The sculpture tour has been in the works for about nine months, Dillon-Jauken said.

Last week, the city's subdivision committee gave the thumbs-up to placing four sculptures around the courthouse. The Planning Commission will hold a public hearing on the idea at 5 p.m. Tuesday in City Hall, 308 Fountain Circle.

A piece titled "And This Is Hope," by artist Charles Brouwer of Willis, Va., is earmarked for the courthouse's south side in front of Papou's Greek Cuisine.

Carved from locust wood, it features two slightly-larger-than-life sculptures of a woman holding a little girl and a man carrying a little boy on his shoulders.

"Untitled (Soft II)," an abstract aluminum sculpture by University of Alabama associate art professor Craig Wedderspoon, is pegged for the east side of the courthouse.

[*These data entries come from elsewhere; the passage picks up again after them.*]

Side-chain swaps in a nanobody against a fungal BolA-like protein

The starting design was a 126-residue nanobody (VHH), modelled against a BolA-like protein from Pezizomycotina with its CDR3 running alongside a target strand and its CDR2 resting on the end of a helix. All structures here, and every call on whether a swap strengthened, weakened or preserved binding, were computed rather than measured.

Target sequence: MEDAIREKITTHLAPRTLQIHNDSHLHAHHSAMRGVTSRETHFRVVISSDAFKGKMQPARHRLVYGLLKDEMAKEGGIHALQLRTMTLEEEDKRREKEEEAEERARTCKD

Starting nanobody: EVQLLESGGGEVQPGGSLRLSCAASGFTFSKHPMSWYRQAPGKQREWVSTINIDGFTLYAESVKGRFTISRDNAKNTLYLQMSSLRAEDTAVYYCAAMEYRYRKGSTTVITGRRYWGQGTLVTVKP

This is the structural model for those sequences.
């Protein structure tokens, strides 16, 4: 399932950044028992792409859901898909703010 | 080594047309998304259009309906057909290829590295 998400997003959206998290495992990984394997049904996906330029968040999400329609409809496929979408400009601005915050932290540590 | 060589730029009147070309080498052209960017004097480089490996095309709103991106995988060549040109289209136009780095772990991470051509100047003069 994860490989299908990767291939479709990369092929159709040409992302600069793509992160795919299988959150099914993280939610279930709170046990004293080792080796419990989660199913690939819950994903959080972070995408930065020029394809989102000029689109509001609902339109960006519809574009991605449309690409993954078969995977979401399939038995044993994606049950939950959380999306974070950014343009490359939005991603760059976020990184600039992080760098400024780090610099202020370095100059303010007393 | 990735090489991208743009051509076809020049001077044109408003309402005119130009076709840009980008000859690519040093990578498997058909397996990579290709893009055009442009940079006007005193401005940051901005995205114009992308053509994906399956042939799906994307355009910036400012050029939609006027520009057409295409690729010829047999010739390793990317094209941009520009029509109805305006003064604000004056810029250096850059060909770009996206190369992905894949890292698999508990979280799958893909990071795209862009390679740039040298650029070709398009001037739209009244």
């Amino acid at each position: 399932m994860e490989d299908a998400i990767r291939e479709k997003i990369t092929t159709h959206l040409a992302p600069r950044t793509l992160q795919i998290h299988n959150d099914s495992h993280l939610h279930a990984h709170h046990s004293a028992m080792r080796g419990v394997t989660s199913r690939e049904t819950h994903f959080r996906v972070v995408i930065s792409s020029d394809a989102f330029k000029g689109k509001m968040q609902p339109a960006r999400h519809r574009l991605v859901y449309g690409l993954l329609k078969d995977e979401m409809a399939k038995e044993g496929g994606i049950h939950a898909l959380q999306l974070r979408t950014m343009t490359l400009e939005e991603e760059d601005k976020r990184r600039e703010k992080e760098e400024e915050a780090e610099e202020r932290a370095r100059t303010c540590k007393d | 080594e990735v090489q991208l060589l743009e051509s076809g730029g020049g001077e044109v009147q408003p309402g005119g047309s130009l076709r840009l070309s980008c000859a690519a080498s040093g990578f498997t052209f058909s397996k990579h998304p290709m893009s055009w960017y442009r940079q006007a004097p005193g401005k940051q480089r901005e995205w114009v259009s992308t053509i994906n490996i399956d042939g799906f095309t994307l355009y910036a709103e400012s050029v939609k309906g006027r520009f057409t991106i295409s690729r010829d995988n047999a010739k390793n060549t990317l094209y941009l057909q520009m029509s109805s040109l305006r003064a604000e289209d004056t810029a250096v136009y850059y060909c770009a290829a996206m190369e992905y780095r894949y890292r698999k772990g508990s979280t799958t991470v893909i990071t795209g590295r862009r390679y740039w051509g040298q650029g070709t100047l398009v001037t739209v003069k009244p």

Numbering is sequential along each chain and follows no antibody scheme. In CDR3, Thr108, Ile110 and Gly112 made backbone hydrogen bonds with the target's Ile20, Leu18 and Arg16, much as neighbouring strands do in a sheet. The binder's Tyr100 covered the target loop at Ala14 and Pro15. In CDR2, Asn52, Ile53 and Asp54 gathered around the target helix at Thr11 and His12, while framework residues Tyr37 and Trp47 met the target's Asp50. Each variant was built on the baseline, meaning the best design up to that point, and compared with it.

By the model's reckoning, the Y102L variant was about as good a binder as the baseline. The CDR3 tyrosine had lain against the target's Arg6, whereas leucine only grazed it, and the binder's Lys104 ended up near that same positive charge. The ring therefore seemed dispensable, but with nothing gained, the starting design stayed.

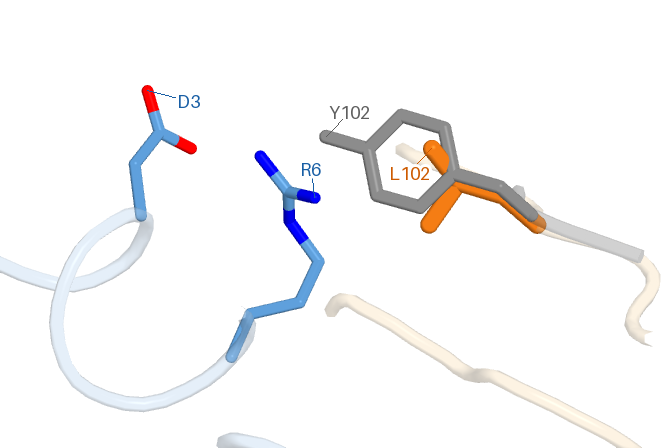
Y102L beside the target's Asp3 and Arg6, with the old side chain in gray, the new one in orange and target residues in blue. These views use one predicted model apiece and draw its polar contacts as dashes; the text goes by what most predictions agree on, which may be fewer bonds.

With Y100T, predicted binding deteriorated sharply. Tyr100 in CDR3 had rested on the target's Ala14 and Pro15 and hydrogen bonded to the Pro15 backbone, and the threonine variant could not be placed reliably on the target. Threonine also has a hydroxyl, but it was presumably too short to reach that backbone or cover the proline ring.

The north side is getting a colorful mixed metal and wood piece by Greenville, N.C., artist Hanna Jubran, while Mobile artist Bruce Larsen is contributing "Grouper," a large fish made of found and recycled metal.

Larsen's fish sculpture will be placed on the west side of the courthouse between the old Regions Bank and Central Bank buildings, seemingly ready to leap into the Big Spring below.

"We were looking for pieces that would be accessible and provide diversity of content," Dillon-Jauken said. "Something that will draw you in."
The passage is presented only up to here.